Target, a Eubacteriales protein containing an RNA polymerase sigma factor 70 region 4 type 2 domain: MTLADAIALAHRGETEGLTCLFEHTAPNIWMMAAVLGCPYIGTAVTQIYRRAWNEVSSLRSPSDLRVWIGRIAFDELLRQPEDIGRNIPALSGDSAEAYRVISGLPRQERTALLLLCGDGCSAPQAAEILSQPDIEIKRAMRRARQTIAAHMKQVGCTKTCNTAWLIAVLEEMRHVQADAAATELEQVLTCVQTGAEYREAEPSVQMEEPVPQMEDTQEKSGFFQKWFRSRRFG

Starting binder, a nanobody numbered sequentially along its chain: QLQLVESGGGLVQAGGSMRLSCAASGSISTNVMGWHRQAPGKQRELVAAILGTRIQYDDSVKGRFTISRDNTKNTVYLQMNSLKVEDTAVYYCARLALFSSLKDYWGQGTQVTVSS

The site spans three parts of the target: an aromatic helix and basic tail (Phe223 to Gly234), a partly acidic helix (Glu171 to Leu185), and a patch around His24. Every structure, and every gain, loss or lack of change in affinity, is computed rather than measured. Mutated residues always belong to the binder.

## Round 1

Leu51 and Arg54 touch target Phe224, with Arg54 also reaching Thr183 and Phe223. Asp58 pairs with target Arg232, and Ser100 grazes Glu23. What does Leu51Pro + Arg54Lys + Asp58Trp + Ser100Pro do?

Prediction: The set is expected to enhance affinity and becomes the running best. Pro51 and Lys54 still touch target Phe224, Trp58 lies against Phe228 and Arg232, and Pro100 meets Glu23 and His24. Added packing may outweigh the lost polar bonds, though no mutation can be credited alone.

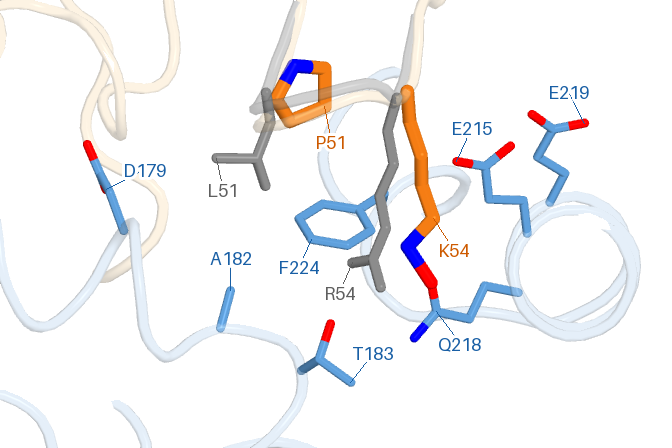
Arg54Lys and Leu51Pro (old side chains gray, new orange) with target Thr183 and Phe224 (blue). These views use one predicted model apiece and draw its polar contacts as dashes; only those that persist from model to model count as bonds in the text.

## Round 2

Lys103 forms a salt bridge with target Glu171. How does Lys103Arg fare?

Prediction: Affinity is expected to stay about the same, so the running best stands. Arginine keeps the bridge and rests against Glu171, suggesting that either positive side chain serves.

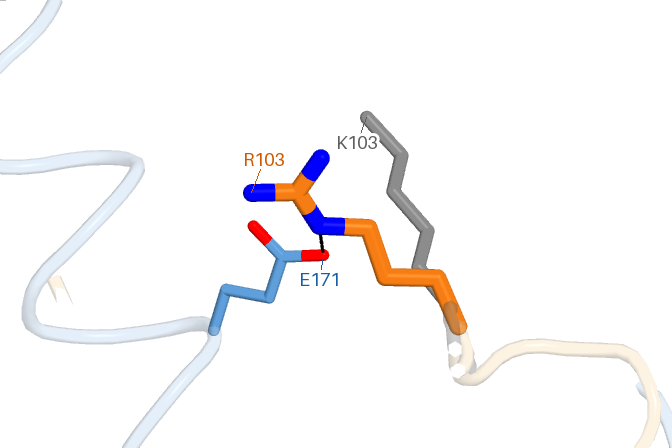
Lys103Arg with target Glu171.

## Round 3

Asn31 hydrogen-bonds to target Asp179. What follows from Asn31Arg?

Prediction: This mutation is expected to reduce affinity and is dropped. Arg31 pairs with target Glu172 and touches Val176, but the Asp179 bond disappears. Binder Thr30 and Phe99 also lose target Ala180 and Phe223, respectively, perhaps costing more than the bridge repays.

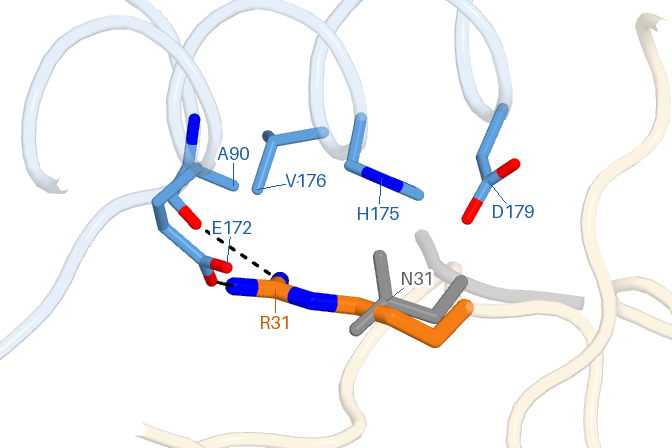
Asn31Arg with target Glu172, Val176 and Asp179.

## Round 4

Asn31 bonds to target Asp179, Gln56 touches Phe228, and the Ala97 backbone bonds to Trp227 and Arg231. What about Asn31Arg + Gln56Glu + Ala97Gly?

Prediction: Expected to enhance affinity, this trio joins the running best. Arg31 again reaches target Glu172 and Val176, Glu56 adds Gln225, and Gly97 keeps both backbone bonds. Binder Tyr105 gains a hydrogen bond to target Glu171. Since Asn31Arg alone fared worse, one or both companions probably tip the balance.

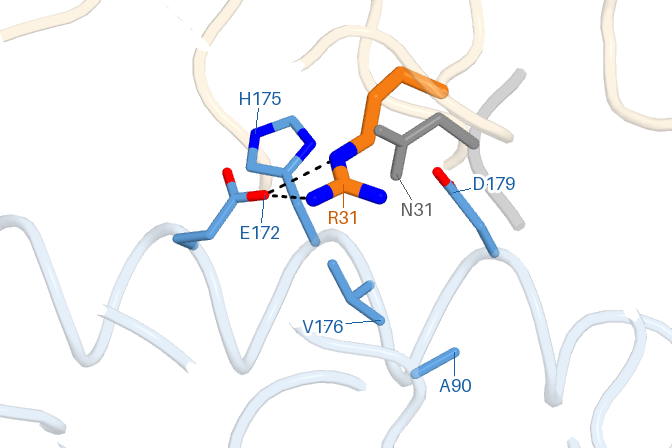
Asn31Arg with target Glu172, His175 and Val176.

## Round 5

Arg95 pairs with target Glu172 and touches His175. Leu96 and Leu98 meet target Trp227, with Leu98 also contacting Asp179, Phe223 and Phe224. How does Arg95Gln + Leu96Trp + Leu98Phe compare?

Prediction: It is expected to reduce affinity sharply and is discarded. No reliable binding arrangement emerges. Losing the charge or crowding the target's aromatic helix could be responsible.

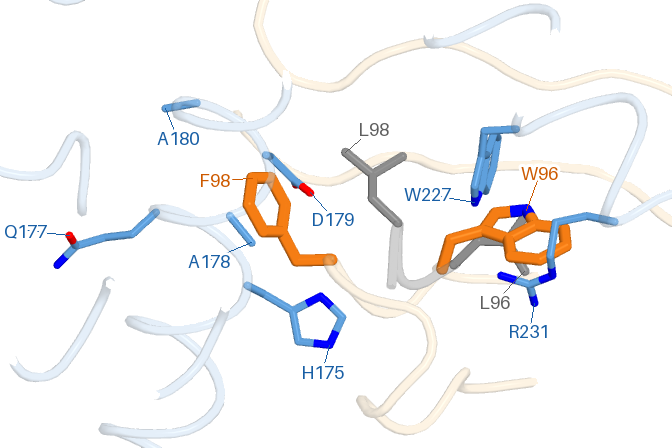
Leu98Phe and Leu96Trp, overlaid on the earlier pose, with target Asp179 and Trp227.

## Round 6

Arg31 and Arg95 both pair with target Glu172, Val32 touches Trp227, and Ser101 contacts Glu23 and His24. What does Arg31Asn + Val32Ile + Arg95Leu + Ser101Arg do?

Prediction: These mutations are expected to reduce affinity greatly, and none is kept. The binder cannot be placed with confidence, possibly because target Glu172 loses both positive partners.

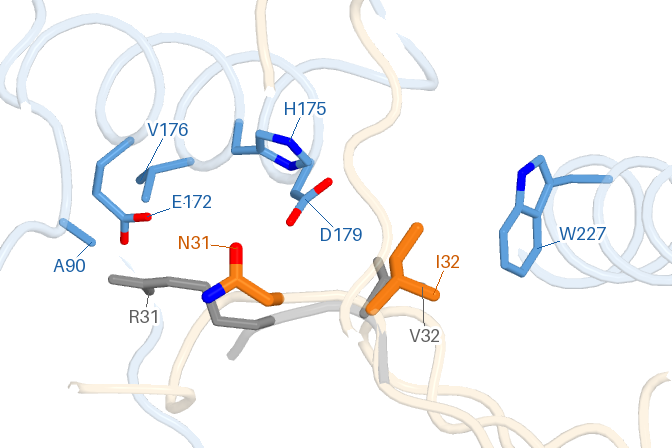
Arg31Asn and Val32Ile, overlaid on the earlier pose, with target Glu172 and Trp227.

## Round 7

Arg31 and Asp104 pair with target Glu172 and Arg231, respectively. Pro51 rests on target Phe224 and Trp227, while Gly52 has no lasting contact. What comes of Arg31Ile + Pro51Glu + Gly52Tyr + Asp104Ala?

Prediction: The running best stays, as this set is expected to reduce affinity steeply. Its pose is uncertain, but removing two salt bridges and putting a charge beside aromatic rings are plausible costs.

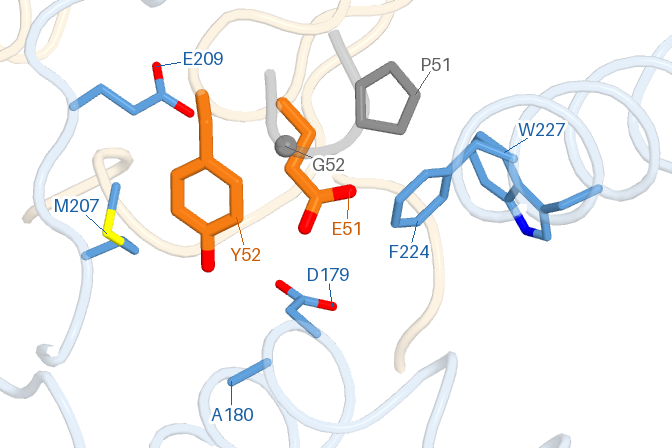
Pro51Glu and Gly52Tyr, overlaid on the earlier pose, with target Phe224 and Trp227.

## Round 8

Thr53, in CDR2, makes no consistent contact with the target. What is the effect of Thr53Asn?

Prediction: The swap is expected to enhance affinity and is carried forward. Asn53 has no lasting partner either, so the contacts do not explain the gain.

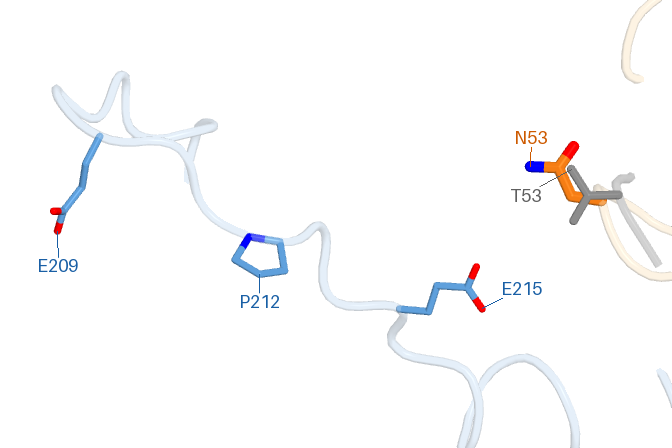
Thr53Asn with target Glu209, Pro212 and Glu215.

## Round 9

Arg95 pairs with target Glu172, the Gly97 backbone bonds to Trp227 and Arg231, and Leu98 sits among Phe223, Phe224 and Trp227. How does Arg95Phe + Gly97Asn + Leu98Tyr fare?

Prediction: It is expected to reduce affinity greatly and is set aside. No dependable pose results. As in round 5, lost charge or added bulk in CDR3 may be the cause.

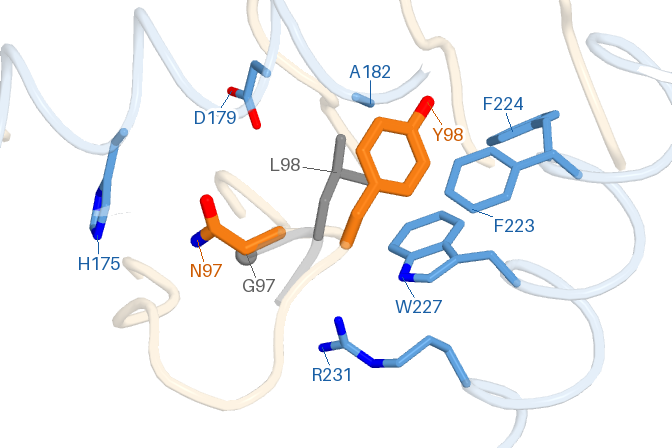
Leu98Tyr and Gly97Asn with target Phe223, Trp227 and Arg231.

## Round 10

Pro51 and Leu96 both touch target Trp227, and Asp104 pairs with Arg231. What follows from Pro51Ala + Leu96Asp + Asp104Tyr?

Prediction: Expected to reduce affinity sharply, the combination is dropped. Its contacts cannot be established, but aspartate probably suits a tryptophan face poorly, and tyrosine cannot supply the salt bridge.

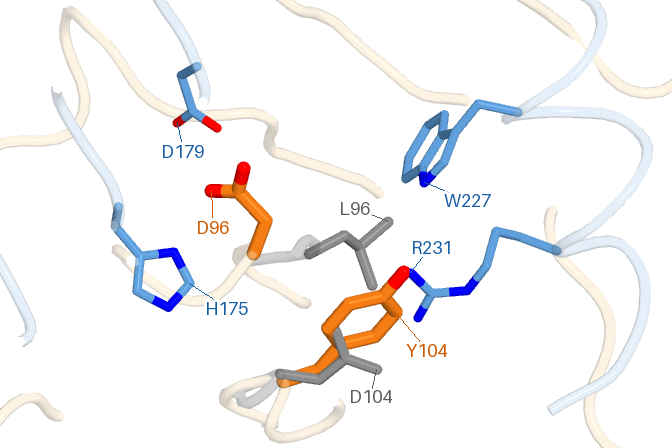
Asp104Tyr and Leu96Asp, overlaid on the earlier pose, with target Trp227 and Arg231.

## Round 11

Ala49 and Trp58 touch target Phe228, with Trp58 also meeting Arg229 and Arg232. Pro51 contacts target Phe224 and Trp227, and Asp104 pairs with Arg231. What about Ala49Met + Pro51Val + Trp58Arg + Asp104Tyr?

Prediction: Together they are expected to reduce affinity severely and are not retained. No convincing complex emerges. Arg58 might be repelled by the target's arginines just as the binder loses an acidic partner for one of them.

- - - -

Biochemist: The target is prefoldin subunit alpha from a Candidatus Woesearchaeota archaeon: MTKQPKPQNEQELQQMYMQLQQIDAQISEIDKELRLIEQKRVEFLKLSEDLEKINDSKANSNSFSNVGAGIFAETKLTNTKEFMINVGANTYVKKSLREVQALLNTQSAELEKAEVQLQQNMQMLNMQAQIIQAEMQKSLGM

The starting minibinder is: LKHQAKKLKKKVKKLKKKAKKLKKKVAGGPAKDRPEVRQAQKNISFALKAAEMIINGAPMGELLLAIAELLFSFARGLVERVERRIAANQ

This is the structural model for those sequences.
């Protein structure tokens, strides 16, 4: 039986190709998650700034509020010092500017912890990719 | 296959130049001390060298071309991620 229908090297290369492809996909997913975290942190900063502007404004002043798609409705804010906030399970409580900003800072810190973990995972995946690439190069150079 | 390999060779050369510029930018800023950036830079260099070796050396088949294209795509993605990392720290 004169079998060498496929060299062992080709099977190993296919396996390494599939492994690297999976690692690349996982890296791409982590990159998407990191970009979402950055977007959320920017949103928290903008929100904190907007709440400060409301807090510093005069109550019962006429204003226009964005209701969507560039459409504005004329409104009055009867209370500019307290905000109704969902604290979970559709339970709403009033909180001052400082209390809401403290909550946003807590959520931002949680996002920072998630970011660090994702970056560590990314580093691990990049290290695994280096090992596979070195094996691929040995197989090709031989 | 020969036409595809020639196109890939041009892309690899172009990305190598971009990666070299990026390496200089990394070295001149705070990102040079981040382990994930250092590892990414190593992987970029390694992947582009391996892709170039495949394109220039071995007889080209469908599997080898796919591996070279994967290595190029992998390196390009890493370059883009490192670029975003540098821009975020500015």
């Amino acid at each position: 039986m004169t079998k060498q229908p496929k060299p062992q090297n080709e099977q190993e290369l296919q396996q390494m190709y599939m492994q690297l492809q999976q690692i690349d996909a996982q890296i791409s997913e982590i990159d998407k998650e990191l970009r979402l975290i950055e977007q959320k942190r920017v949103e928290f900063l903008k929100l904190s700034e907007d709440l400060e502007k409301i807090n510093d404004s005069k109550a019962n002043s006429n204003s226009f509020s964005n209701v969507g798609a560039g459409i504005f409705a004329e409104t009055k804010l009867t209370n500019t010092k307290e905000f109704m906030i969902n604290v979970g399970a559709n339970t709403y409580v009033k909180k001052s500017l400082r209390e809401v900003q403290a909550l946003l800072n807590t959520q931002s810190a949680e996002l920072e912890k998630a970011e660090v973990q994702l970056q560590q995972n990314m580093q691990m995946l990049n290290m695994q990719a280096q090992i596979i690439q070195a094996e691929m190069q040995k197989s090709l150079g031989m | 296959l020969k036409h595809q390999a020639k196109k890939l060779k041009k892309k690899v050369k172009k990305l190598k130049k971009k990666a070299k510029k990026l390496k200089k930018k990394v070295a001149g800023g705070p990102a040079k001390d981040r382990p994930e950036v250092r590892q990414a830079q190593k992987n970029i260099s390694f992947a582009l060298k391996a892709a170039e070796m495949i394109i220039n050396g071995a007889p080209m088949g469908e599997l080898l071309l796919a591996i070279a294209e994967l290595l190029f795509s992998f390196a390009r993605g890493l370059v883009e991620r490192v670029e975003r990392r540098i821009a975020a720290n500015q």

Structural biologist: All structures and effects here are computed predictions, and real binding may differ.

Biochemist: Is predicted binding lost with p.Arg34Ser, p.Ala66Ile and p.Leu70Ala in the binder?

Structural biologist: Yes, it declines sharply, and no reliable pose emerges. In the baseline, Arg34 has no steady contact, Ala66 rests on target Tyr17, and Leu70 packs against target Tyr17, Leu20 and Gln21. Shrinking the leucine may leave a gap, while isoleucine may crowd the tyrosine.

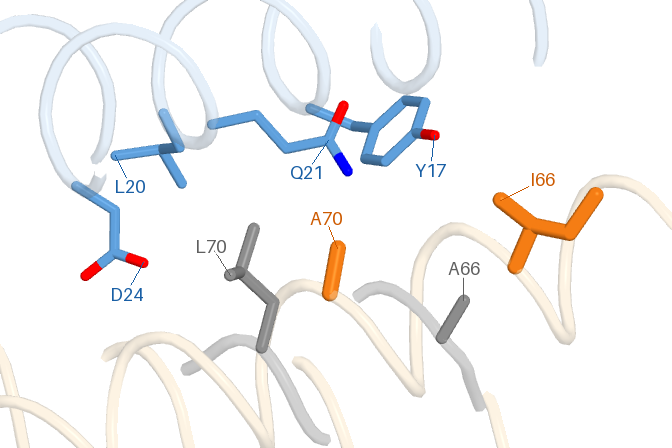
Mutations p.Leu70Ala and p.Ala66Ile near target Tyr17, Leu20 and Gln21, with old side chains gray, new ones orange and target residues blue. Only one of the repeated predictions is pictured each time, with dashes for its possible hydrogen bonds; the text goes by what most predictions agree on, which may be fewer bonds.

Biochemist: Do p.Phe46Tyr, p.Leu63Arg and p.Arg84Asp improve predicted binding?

- - - -

- [What you are asked to do] Which lines above run from the one containing "Lys103Arg with target Glu171." down to the one containing "Asn31 hydrogen-bonds to"? Repeat exactly those, both ends included, and nothing else.

- [Solution to the problem]
Lys103Arg with target Glu171.

## Round 3

Asn31 hydrogen-bonds to target Asp179. What follows from Asn31Arg?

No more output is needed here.